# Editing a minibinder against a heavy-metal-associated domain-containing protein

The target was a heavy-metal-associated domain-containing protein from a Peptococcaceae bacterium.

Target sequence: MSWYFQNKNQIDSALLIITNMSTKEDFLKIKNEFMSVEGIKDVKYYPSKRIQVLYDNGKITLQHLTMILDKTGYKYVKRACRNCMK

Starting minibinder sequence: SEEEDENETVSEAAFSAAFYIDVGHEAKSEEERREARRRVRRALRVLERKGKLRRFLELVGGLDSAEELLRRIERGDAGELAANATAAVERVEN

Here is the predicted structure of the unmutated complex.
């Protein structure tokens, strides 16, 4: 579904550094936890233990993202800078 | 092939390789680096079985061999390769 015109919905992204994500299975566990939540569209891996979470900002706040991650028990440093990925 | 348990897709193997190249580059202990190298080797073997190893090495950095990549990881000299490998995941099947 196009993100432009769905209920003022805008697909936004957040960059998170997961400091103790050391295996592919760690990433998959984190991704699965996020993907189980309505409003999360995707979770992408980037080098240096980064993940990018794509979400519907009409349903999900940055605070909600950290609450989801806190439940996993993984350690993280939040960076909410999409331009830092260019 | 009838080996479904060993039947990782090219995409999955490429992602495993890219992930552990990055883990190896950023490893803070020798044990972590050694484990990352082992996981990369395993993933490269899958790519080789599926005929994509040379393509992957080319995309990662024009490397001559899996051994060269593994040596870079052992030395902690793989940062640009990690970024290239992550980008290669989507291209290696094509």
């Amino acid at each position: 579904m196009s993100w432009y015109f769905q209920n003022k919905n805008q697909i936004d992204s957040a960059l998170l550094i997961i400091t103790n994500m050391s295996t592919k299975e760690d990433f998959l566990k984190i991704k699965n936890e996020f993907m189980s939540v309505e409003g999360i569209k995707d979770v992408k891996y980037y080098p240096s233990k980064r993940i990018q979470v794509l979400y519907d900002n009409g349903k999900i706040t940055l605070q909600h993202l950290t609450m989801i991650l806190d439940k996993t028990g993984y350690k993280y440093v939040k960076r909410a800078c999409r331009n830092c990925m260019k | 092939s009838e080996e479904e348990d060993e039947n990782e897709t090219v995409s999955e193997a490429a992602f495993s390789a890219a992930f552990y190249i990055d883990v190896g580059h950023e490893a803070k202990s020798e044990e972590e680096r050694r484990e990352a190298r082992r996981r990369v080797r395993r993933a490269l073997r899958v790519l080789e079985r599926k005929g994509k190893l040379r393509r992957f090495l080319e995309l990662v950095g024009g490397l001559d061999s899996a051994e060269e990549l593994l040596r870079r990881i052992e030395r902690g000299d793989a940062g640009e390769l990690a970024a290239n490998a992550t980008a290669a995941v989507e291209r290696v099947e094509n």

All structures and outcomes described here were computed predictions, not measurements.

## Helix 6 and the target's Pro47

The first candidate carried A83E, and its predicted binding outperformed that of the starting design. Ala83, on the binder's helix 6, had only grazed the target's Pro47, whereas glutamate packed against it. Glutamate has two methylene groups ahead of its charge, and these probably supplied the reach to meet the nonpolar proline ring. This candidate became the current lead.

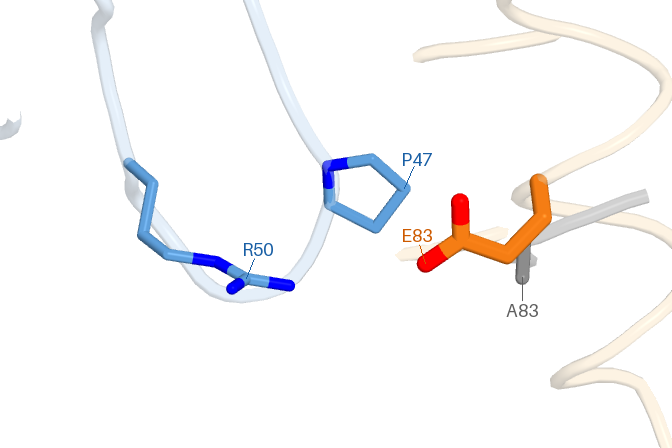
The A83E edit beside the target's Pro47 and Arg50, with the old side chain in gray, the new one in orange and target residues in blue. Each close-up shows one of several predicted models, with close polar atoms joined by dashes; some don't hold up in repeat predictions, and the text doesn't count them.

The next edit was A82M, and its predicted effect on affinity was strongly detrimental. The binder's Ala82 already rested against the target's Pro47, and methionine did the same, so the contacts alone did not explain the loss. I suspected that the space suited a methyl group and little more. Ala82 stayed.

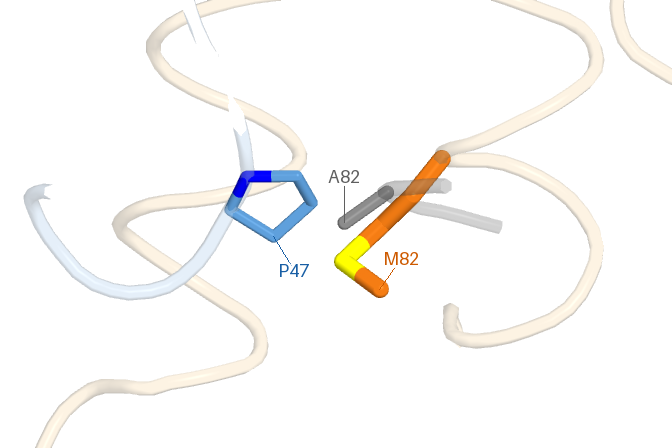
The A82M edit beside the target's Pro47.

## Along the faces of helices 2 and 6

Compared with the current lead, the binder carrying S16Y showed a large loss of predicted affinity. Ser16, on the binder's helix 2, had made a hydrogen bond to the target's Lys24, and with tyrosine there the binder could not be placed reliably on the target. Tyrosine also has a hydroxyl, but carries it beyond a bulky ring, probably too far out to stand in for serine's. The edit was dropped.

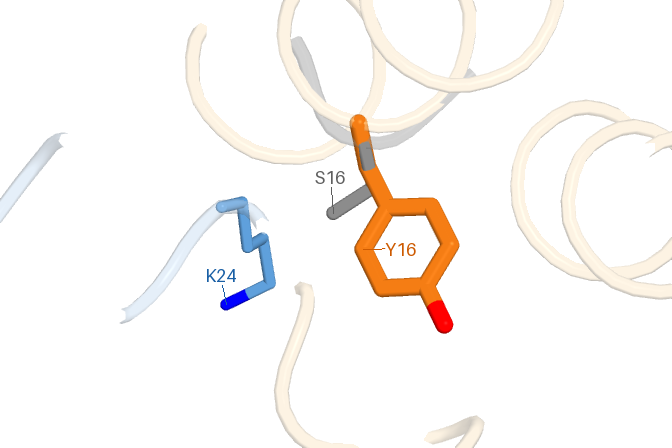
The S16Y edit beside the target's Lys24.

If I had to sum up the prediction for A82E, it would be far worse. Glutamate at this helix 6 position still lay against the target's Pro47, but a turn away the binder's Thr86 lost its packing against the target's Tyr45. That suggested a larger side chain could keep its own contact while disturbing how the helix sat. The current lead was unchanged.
-=-=-
- [AIM OF THE EXERCISE]: Looking through the data above, copy out each line in which the string "associated" occurs.

- [WRITTEN RESPONSE]:
# Editing a minibinder against a heavy-metal-associated domain-containing protein
The target was a heavy-metal-associated domain-containing protein from a Peptococcaceae bacterium.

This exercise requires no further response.